Insulin-associated modulation of neuroendocrine counterregulation, hypoglycemia perception, and cerebral function in insulin-dependent diabetes mellitus: evidence for an intrinsic effect of insulin on the central nervous system.

Evidence for an intrinsic effect of insulin on the central nervous system is accumulating. To test the hypothesis that insulin per se may modulate neuroendocrine counterregulation, hypoglycemia perception, and cerebral function in insulin-dependent diabetes mellitus, we examined 27 patients without any sign of classical autonomic neuropathy or evidence of so-called hypoglycemia unawareness. We used the hyperinsulinemic (0.67 vs. 2.00 mU/kg.min), stepped hypoglycemic (5.6/3.5/2.4/2.0 mmol/L) clamp technique to assess the patient's awareness of and response to equivalent hypoglycemic stimuli under different degrees of physiological hyperinsulinemia (approximately 270 vs. approximately 810 pmol/L) after an overnight euglycemic clamp (5.6 mmol/L). Simultaneously, the patient's cerebral function was assessed from his electrophysiological activity and neuropsychological skills.
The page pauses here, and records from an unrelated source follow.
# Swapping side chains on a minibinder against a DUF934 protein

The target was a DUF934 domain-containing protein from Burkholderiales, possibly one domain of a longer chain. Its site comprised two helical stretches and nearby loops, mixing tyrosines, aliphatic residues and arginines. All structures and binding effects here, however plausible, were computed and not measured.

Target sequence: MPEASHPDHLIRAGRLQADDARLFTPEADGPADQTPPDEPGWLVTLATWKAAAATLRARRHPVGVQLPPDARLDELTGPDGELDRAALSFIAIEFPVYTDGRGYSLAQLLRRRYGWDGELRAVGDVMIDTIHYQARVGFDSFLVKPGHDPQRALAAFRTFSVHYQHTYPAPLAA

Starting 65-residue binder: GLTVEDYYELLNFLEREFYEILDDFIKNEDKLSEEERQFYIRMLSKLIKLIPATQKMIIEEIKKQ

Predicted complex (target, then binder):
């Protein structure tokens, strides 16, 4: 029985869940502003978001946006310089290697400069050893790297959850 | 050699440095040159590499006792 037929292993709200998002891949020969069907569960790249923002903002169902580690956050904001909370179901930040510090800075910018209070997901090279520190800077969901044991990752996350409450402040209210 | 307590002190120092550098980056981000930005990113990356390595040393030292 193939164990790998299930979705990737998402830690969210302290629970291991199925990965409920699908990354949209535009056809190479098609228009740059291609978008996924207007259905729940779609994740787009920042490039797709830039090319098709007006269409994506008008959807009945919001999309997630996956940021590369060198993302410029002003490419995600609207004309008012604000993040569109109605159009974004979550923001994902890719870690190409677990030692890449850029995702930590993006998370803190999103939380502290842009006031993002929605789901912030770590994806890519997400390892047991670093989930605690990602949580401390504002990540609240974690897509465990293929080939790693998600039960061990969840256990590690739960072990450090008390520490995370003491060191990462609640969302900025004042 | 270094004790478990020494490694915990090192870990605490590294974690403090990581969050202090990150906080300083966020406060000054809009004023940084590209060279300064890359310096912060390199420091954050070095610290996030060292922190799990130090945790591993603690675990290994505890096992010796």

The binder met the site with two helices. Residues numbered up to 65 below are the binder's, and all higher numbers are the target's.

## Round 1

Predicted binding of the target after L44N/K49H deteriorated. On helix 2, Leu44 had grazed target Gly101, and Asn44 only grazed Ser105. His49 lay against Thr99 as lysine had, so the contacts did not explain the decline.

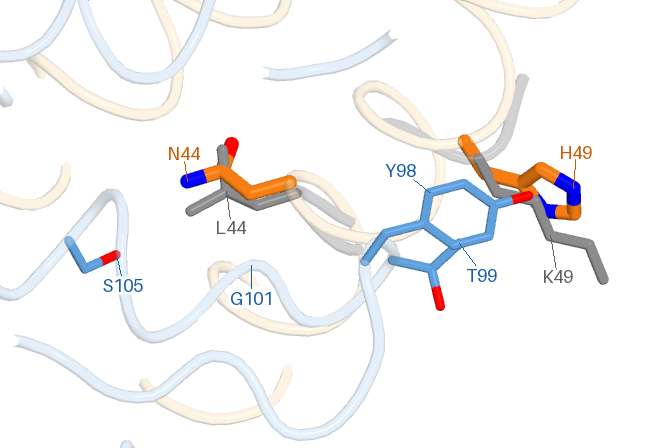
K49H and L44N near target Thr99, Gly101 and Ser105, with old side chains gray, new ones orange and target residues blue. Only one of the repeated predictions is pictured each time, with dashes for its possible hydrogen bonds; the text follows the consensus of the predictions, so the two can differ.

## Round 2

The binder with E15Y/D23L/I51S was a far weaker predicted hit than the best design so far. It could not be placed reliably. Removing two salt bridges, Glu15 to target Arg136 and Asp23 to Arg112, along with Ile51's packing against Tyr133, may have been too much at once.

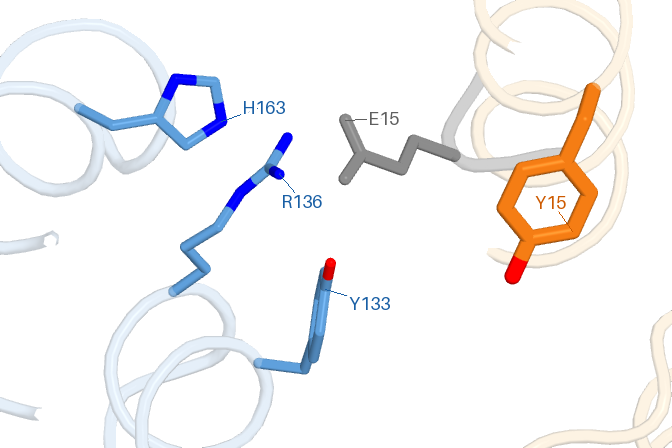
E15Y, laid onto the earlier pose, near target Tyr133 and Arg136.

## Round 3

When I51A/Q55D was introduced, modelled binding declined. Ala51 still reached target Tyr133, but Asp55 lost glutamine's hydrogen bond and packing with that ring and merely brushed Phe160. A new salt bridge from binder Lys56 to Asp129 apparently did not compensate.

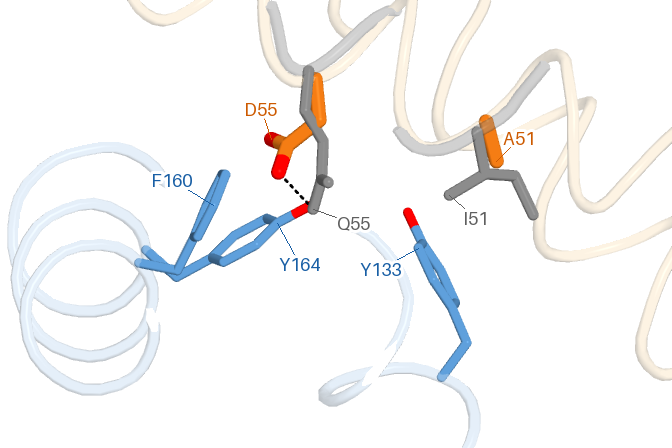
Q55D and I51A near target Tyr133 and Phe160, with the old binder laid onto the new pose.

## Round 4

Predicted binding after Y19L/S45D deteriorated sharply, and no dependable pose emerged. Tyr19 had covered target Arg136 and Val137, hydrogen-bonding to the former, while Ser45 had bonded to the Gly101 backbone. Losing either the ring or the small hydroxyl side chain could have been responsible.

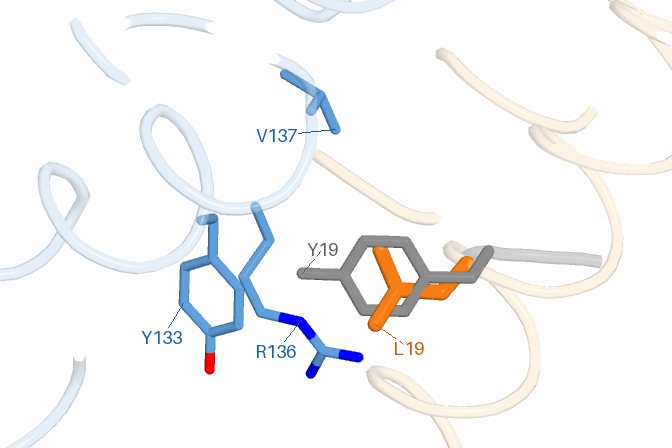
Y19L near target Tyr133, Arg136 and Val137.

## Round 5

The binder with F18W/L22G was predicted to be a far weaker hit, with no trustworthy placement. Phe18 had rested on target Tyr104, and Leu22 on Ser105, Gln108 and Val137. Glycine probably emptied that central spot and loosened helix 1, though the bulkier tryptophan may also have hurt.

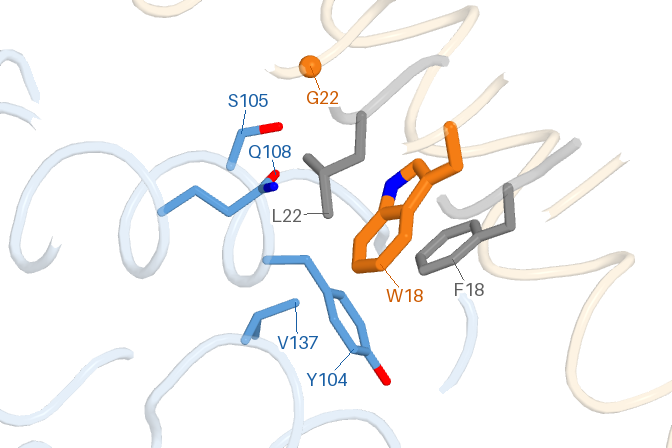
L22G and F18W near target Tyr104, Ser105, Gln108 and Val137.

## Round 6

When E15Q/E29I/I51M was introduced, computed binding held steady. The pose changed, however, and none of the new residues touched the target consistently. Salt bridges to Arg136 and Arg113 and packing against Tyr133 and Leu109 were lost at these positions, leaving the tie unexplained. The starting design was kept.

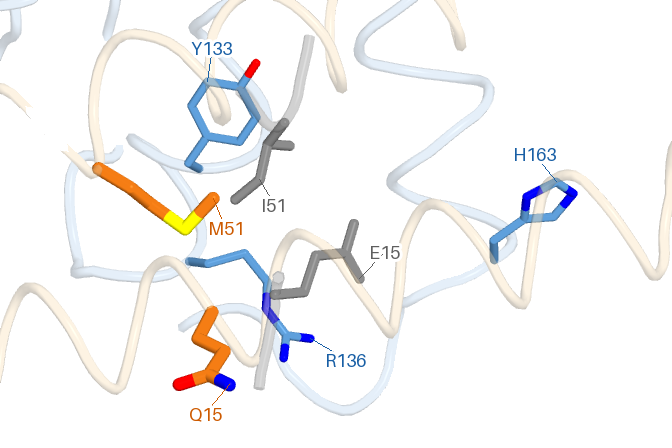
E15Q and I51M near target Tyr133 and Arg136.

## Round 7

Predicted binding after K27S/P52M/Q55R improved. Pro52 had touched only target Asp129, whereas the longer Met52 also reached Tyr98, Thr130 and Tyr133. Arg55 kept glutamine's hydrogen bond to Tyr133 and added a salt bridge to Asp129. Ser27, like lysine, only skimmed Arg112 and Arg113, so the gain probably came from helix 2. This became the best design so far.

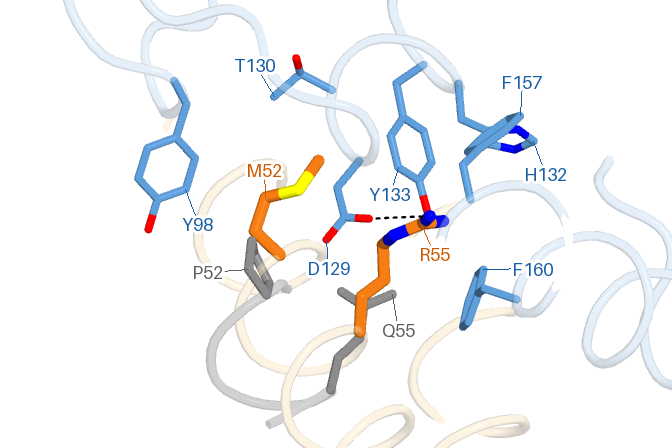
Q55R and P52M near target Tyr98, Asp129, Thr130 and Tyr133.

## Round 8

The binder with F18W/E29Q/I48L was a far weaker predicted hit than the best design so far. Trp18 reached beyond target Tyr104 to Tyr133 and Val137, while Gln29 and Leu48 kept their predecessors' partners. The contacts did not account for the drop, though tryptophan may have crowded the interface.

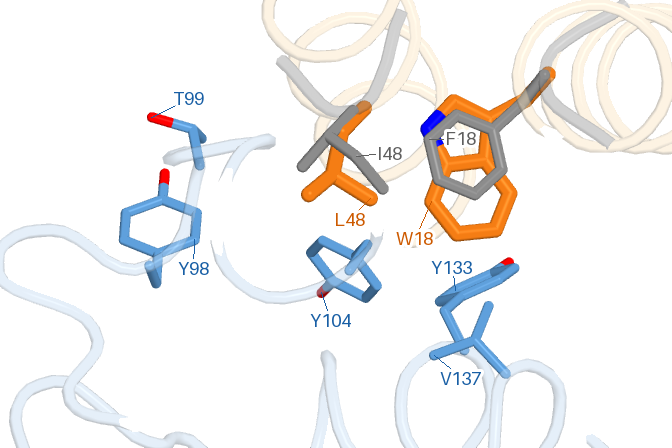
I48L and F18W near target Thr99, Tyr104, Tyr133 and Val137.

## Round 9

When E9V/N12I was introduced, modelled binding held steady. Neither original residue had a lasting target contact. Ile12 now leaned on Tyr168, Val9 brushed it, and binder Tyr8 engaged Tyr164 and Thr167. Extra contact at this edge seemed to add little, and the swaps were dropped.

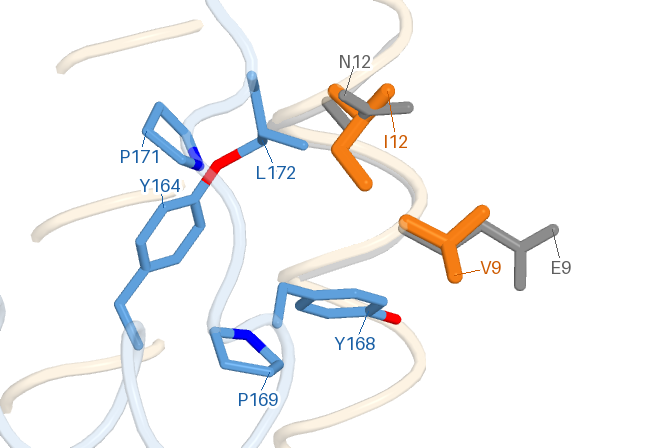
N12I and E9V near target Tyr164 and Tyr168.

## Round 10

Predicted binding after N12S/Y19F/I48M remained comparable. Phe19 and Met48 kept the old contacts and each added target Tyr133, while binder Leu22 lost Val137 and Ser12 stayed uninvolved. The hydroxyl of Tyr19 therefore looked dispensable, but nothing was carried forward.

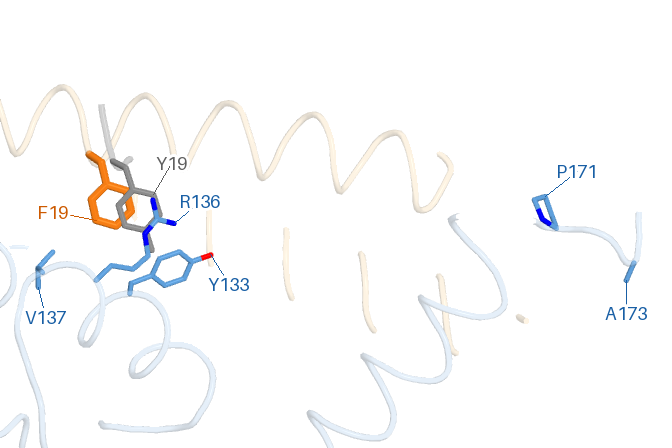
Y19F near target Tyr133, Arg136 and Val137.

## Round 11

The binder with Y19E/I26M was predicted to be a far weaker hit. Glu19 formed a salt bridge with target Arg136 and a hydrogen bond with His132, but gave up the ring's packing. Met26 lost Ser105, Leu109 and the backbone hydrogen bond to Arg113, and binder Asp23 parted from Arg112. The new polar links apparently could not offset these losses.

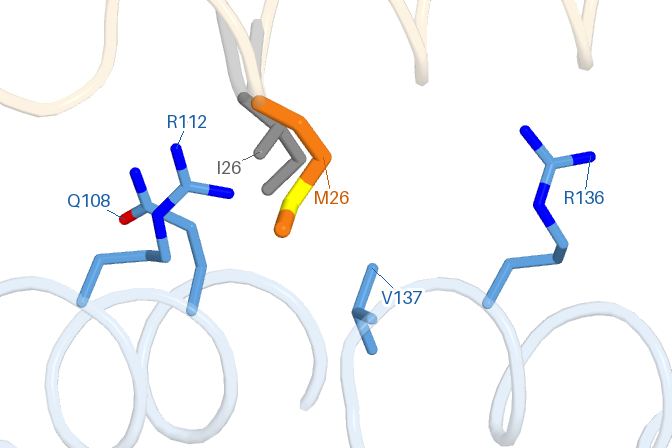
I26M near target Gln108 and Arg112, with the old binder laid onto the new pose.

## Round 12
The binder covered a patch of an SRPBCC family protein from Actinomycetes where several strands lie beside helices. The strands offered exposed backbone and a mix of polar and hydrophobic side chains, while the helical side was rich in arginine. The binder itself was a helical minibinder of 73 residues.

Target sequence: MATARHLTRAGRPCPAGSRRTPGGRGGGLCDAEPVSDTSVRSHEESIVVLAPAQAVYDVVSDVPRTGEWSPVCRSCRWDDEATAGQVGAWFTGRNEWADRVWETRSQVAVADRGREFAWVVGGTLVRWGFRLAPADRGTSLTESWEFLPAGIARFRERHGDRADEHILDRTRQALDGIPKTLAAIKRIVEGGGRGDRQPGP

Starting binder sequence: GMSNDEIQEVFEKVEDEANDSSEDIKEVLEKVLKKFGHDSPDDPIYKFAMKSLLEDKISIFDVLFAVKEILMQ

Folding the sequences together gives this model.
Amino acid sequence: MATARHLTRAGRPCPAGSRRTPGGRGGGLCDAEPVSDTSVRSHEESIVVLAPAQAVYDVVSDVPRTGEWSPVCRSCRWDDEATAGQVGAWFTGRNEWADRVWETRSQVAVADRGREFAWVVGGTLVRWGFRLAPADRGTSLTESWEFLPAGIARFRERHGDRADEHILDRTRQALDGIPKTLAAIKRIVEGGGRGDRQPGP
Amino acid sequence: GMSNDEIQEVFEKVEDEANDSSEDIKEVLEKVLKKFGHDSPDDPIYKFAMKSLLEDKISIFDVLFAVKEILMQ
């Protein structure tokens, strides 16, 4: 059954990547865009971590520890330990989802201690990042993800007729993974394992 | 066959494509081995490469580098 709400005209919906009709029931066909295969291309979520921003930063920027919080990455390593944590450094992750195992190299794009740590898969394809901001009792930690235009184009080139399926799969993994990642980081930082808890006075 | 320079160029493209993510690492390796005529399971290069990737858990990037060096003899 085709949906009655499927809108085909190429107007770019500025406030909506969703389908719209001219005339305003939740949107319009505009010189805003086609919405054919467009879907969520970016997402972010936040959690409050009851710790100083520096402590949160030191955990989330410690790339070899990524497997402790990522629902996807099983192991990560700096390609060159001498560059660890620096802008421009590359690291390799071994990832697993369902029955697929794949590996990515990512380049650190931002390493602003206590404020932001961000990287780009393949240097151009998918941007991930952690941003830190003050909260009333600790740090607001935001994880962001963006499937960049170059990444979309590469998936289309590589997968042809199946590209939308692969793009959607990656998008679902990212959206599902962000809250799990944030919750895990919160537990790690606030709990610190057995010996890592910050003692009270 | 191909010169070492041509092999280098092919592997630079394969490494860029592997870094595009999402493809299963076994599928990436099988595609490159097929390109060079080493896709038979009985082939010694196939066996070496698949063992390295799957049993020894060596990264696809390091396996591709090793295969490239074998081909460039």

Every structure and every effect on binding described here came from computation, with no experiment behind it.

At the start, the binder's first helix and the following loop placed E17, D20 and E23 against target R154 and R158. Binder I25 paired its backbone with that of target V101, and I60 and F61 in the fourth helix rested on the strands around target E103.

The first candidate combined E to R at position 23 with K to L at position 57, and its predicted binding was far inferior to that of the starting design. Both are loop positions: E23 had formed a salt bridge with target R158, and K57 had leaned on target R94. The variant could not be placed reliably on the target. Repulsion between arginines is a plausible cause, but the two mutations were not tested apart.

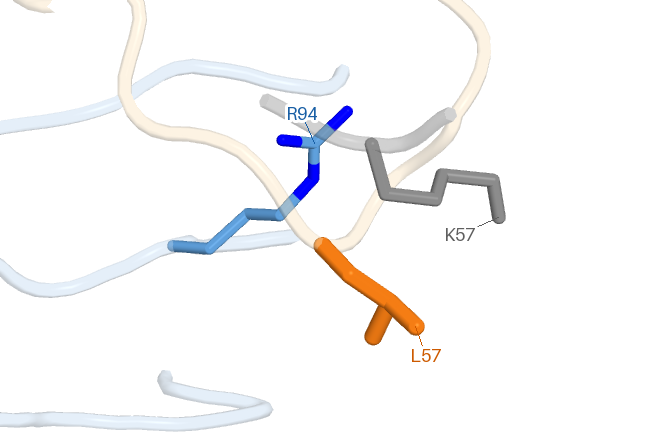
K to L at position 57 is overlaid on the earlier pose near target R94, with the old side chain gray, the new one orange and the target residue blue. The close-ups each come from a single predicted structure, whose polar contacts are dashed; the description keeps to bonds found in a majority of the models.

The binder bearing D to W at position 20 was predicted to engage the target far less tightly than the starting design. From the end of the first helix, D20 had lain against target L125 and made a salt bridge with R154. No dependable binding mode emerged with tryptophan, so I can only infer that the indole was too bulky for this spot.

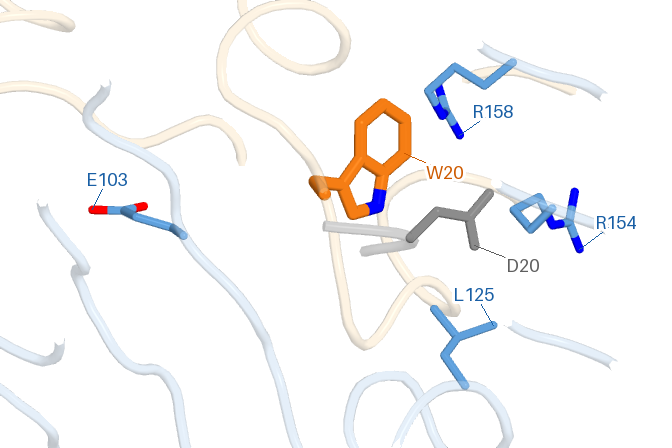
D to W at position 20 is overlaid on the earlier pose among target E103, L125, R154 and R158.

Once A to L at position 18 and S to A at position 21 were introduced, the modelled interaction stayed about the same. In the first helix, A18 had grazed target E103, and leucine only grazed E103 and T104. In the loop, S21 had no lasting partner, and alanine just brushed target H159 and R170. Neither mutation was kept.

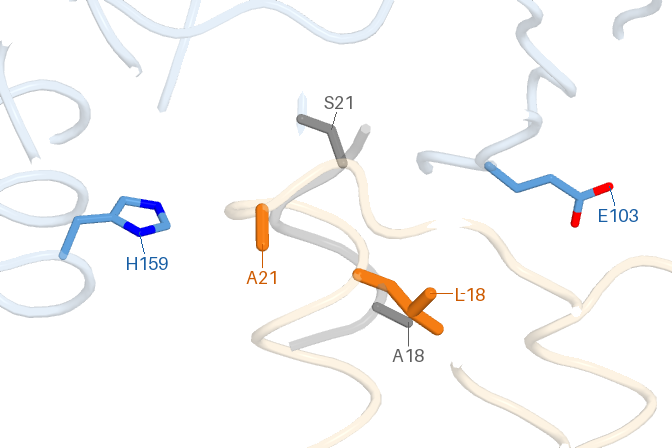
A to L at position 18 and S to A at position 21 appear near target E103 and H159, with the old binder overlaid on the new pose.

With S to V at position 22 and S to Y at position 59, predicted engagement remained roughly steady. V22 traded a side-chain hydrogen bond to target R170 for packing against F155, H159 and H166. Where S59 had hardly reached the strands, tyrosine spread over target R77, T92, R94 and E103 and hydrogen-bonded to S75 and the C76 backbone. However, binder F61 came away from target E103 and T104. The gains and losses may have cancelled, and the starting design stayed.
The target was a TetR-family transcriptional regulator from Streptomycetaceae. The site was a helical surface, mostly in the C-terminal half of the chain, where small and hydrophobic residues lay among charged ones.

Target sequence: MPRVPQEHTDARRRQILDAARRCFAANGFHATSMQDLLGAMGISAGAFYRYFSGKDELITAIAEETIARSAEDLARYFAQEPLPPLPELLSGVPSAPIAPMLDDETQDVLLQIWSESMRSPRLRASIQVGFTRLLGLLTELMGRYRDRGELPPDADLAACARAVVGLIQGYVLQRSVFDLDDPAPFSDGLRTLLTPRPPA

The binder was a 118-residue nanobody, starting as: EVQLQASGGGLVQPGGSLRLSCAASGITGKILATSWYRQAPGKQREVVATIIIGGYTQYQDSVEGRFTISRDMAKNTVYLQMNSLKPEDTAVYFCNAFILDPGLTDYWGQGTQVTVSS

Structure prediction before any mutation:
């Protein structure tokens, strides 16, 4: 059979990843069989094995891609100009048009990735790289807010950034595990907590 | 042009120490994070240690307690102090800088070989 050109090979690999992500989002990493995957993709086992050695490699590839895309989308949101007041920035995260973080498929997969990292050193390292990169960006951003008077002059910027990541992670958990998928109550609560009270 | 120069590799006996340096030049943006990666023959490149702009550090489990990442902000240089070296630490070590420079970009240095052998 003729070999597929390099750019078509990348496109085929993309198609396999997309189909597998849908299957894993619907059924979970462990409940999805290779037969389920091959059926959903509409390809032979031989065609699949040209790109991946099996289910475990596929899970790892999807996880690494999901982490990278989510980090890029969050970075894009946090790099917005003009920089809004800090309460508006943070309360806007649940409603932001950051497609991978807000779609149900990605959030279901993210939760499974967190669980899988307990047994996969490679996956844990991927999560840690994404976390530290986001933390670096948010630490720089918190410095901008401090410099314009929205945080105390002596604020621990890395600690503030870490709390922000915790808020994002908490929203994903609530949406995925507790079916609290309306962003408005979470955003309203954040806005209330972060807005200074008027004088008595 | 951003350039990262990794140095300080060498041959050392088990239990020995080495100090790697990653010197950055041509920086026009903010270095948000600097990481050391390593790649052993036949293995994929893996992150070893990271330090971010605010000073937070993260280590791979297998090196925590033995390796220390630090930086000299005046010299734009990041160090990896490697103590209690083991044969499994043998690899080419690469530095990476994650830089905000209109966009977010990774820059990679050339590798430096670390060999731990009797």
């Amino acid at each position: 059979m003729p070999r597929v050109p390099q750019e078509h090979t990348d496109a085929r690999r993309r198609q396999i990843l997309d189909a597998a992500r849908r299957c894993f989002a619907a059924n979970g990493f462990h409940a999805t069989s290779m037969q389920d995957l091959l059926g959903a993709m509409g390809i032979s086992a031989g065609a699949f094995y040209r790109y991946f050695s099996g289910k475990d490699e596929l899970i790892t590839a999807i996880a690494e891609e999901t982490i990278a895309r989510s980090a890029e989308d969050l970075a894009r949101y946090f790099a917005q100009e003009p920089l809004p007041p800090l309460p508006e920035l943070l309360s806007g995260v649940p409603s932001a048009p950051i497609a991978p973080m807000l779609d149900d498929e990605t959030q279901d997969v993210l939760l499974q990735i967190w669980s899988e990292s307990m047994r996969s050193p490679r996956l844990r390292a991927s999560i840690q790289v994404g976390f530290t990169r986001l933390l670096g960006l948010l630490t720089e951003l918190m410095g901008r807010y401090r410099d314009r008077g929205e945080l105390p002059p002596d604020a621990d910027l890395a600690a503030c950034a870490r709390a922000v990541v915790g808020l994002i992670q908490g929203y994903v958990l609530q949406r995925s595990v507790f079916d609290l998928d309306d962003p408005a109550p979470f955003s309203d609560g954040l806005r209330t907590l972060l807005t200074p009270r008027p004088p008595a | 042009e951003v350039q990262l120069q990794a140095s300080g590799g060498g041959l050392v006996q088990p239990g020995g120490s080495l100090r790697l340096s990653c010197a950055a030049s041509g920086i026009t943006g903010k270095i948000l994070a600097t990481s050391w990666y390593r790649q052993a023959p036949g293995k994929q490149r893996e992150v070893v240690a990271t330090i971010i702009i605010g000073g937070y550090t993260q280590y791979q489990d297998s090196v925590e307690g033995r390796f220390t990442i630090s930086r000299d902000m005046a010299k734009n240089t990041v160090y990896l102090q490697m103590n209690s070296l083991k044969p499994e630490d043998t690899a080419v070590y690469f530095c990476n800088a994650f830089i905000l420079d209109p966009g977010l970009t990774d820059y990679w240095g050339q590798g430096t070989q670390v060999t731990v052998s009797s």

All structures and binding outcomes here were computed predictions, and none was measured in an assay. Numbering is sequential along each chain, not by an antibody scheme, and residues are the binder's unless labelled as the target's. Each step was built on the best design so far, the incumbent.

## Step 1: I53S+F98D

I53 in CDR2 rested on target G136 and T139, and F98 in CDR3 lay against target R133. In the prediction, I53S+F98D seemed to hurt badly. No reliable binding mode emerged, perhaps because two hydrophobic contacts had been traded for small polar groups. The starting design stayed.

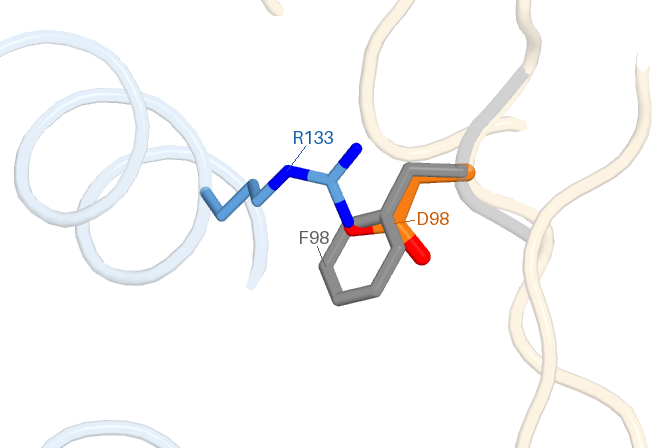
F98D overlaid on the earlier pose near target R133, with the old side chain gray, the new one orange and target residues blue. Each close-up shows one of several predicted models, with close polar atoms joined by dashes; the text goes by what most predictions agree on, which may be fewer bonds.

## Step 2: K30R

Higher degrees of physiological hyperinsulinemia caused enhanced neuroendocrine response (adrenaline, P < 0.05; noradrenaline, P < 0.03; GH, P < 0.02; beta-endorphin, P < 0.03; ACTH, P = 0.12; cortisol, P = 0.06; PRL, P = 0.08) and symptom awareness (total symptoms, P < 0.04; autonomic symptoms, P < 0.02; neuroglycopenia symptoms, P < 0.05; sweating, P < 0.05; heart pounding, P < 0.02; trembling, P < 0.01; lack of concentration, P < 0.02) to occur. Deteriorations of electrophysiological activity (middle latency auditory-evoked potentials, P < 0.04; Pa peak latencies, P < 0.05; Pa-V interpeak latencies, P = 0.08) and neuropsychological skills (Stroop test, P < 0.05; trail making, P = 0.12) were more pronounced the higher the insulin level, but at similar blood glucose concentrations. We conclude that insulin-associated modulation of neuroendocrine counterregulation, hypoglycemia perception, and cerebral function may occur in insulin-dependent diabetes mellitus, which indicates an intrinsic effect of insulin on the human brain.